Requirement
Below are the records; copy out every line that holds the word "MADTVAEHLQVKKGESIAIVGATAEQRALLLPLPEGSTEASVADADAVFAFSPDLDQLHRDLADLLPQLVNTRVVWLGYLKGGKGPLNRDIIARAVLEHGWRAIGNRPLNDEWSAVRVRPLKNDEDPLALRP".

Data records

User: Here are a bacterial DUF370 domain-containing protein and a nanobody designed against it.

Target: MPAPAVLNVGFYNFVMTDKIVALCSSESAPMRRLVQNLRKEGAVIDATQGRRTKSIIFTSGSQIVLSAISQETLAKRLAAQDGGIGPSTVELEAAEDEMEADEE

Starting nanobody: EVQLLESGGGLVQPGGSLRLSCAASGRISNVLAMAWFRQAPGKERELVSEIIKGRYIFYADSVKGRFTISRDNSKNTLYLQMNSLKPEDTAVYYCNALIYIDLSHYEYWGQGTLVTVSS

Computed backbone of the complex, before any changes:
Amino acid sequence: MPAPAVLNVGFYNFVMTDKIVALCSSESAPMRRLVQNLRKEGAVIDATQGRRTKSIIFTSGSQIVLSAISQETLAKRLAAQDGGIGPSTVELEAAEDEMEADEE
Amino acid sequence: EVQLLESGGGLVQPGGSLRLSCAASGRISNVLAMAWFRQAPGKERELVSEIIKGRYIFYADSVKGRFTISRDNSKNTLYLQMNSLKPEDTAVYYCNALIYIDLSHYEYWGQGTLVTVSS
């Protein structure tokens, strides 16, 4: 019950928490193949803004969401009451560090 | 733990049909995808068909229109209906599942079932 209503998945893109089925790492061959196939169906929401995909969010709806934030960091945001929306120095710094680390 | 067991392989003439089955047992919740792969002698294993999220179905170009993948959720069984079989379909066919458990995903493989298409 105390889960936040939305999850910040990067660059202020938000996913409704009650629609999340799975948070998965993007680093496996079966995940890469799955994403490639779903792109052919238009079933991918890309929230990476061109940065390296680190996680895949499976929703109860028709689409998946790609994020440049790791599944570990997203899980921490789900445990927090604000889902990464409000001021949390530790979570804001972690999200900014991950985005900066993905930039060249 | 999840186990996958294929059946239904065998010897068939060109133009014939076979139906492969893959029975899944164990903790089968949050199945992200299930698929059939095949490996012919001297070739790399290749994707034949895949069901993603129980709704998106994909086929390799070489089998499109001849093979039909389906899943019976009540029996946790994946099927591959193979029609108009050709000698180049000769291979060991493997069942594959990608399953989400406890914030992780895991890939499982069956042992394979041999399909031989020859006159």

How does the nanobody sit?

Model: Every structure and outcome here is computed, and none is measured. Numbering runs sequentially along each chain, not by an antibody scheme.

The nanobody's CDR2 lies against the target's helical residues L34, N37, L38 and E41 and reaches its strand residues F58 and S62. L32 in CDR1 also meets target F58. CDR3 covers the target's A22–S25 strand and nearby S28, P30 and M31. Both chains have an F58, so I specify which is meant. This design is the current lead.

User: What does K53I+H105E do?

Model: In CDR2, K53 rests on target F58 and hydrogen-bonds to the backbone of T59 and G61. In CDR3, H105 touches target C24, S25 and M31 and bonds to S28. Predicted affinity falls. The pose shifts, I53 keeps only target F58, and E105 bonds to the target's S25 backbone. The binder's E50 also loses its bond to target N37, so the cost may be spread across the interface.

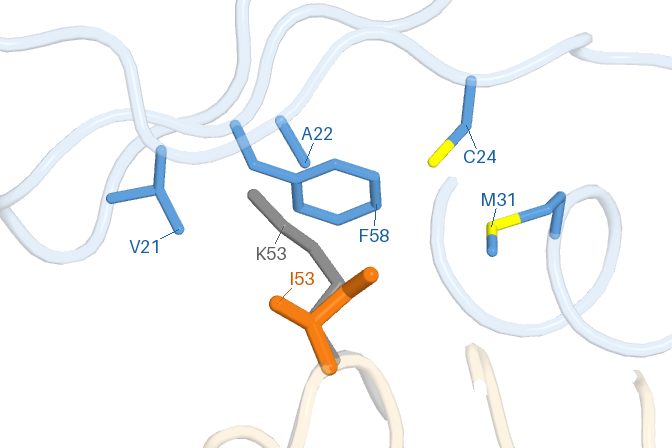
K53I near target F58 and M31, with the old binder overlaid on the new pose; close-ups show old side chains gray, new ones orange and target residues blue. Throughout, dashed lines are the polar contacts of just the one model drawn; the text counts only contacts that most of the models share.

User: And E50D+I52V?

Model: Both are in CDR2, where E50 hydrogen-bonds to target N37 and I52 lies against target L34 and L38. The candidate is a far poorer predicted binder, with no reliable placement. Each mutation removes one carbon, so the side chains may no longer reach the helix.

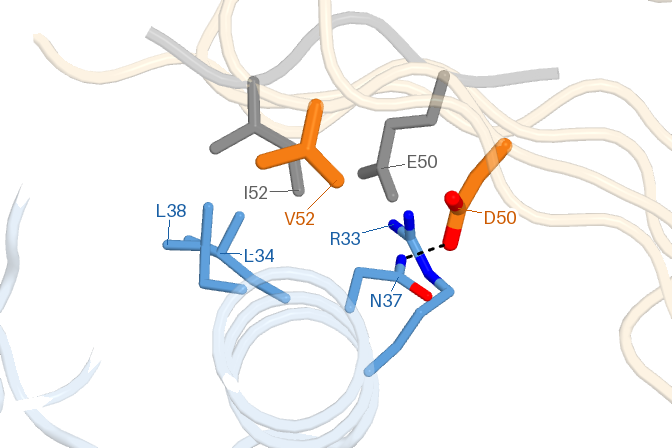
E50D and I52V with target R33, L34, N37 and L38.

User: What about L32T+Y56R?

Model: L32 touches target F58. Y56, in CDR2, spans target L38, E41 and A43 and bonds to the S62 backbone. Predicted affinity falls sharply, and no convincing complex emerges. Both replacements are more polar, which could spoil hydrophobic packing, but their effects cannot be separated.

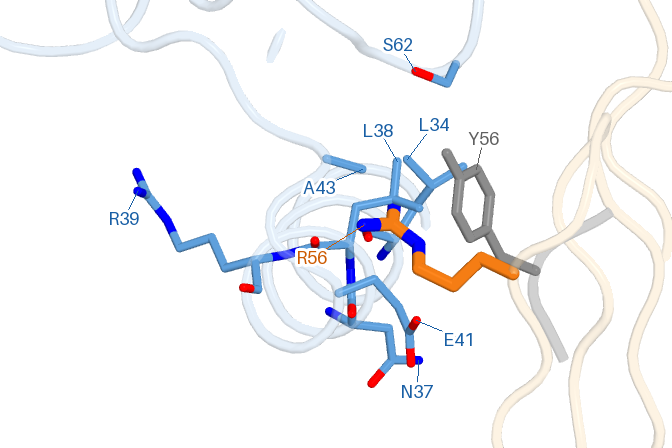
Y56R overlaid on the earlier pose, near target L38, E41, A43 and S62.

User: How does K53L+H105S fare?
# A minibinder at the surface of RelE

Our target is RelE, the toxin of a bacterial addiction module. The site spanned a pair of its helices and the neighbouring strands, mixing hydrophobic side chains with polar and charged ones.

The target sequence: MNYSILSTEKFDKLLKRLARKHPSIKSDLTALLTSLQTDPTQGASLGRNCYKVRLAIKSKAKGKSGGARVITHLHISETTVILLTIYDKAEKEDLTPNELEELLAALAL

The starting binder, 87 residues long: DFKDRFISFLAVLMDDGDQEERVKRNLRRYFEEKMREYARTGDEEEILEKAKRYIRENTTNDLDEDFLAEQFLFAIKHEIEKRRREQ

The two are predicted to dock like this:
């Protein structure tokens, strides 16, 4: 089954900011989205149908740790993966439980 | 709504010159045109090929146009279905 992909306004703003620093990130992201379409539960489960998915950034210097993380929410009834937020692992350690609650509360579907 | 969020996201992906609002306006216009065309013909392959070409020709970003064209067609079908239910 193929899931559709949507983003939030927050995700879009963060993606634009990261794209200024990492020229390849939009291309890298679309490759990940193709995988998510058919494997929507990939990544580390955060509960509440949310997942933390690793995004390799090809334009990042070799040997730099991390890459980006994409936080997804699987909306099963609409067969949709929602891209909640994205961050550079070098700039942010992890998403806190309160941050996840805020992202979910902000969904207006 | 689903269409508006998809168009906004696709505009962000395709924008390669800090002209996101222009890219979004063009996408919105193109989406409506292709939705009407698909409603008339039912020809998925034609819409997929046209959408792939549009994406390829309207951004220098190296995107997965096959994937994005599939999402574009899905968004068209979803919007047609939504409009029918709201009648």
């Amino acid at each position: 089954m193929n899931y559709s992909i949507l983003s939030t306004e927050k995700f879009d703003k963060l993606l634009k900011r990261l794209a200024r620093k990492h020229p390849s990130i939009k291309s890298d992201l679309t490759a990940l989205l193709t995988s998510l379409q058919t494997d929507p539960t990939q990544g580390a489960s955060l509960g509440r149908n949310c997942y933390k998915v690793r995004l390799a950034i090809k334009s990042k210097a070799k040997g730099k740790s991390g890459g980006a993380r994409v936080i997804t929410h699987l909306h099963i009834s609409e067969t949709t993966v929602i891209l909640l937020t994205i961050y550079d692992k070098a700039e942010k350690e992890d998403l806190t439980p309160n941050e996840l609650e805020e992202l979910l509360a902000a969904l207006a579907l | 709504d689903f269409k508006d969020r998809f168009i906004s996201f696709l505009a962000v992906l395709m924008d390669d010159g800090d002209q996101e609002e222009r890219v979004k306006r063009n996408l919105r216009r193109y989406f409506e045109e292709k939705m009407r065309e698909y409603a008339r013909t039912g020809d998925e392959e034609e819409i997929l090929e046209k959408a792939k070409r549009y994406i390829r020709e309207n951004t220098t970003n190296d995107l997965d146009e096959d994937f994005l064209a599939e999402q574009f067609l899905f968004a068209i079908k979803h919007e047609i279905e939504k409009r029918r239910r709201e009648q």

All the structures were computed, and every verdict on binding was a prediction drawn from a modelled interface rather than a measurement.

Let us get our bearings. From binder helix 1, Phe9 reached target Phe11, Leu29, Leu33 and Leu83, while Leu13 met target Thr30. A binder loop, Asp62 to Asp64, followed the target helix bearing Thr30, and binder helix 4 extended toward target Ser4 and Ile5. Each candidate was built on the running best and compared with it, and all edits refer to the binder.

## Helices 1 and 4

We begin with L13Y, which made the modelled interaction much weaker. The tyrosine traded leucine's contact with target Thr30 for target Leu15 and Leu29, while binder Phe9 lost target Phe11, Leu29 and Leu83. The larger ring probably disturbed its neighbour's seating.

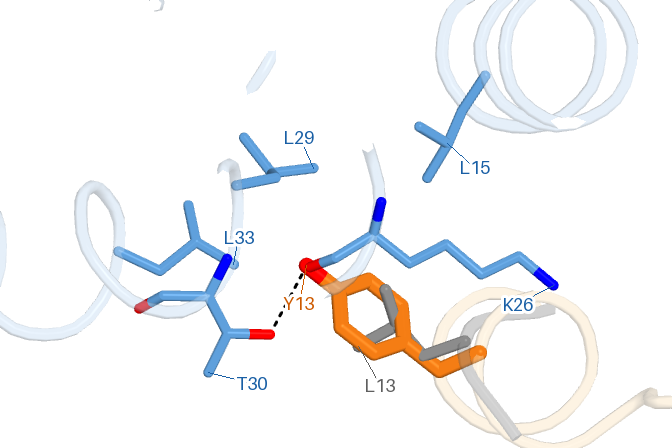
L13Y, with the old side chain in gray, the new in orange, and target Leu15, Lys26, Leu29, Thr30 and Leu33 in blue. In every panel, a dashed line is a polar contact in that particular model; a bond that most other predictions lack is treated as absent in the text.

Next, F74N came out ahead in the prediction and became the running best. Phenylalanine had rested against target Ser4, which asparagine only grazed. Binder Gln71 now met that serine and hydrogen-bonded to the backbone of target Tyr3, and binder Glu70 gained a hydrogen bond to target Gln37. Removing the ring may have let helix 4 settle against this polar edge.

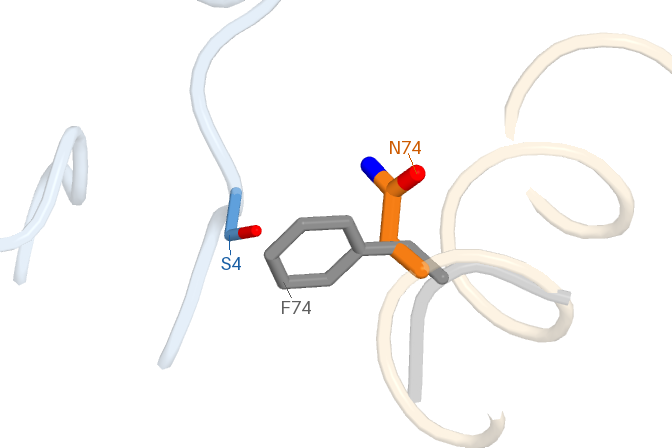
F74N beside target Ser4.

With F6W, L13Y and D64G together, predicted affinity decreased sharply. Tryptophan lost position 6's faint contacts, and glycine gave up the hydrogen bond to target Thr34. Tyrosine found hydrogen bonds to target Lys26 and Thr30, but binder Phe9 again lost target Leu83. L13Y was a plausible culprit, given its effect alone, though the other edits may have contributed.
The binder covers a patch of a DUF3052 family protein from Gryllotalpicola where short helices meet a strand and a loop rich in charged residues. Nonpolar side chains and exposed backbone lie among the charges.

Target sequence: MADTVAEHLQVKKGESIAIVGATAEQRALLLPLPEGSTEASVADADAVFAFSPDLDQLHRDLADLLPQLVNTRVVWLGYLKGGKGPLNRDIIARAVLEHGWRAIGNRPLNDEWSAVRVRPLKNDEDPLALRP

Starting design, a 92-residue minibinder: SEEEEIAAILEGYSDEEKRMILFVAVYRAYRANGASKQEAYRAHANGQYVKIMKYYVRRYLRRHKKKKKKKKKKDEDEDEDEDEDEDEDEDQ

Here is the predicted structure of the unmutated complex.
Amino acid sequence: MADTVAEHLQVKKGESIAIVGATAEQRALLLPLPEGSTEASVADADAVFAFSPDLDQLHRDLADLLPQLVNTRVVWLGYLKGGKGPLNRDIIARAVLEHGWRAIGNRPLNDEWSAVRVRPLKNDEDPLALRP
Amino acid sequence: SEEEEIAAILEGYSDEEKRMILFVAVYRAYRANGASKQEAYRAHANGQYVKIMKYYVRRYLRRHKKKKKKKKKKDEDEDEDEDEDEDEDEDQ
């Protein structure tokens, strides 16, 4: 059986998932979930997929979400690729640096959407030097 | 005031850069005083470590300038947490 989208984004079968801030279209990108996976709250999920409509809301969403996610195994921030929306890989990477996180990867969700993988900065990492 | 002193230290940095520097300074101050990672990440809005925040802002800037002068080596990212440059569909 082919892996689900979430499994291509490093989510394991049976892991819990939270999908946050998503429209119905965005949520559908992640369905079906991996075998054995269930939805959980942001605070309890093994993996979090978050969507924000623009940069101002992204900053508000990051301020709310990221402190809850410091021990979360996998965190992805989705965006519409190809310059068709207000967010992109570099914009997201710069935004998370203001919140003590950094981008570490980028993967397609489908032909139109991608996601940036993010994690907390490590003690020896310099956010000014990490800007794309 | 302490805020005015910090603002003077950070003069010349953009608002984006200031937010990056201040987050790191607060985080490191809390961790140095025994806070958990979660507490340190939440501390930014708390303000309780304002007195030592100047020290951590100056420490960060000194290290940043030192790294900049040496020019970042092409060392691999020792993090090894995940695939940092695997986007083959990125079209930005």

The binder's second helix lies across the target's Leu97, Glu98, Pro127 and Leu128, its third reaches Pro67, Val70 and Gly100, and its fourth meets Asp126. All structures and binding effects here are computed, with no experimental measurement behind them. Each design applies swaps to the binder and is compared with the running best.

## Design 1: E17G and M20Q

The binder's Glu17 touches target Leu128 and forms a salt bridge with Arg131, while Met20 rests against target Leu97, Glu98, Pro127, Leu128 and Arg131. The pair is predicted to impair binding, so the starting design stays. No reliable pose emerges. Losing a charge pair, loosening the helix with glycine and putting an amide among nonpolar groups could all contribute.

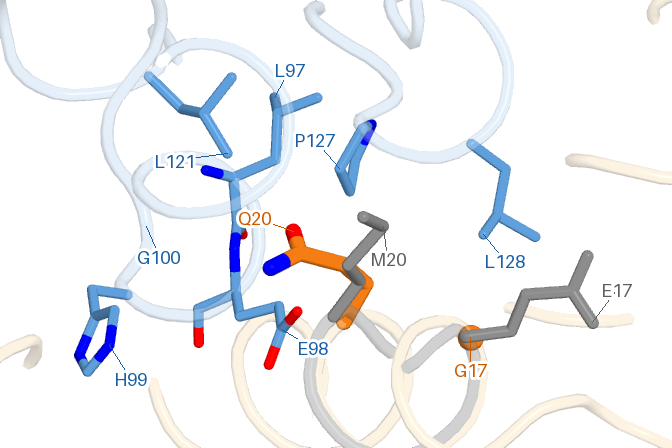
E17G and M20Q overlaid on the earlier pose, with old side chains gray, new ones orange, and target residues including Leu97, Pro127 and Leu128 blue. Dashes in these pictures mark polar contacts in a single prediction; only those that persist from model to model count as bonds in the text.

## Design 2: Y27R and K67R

Result
Target sequence: MADTVAEHLQVKKGESIAIVGATAEQRALLLPLPEGSTEASVADADAVFAFSPDLDQLHRDLADLLPQLVNTRVVWLGYLKGGKGPLNRDIIARAVLEHGWRAIGNRPLNDEWSAVRVRPLKNDEDPLALRP
Amino acid sequence: MADTVAEHLQVKKGESIAIVGATAEQRALLLPLPEGSTEASVADADAVFAFSPDLDQLHRDLADLLPQLVNTRVVWLGYLKGGKGPLNRDIIARAVLEHGWRAIGNRPLNDEWSAVRVRPLKNDEDPLALRP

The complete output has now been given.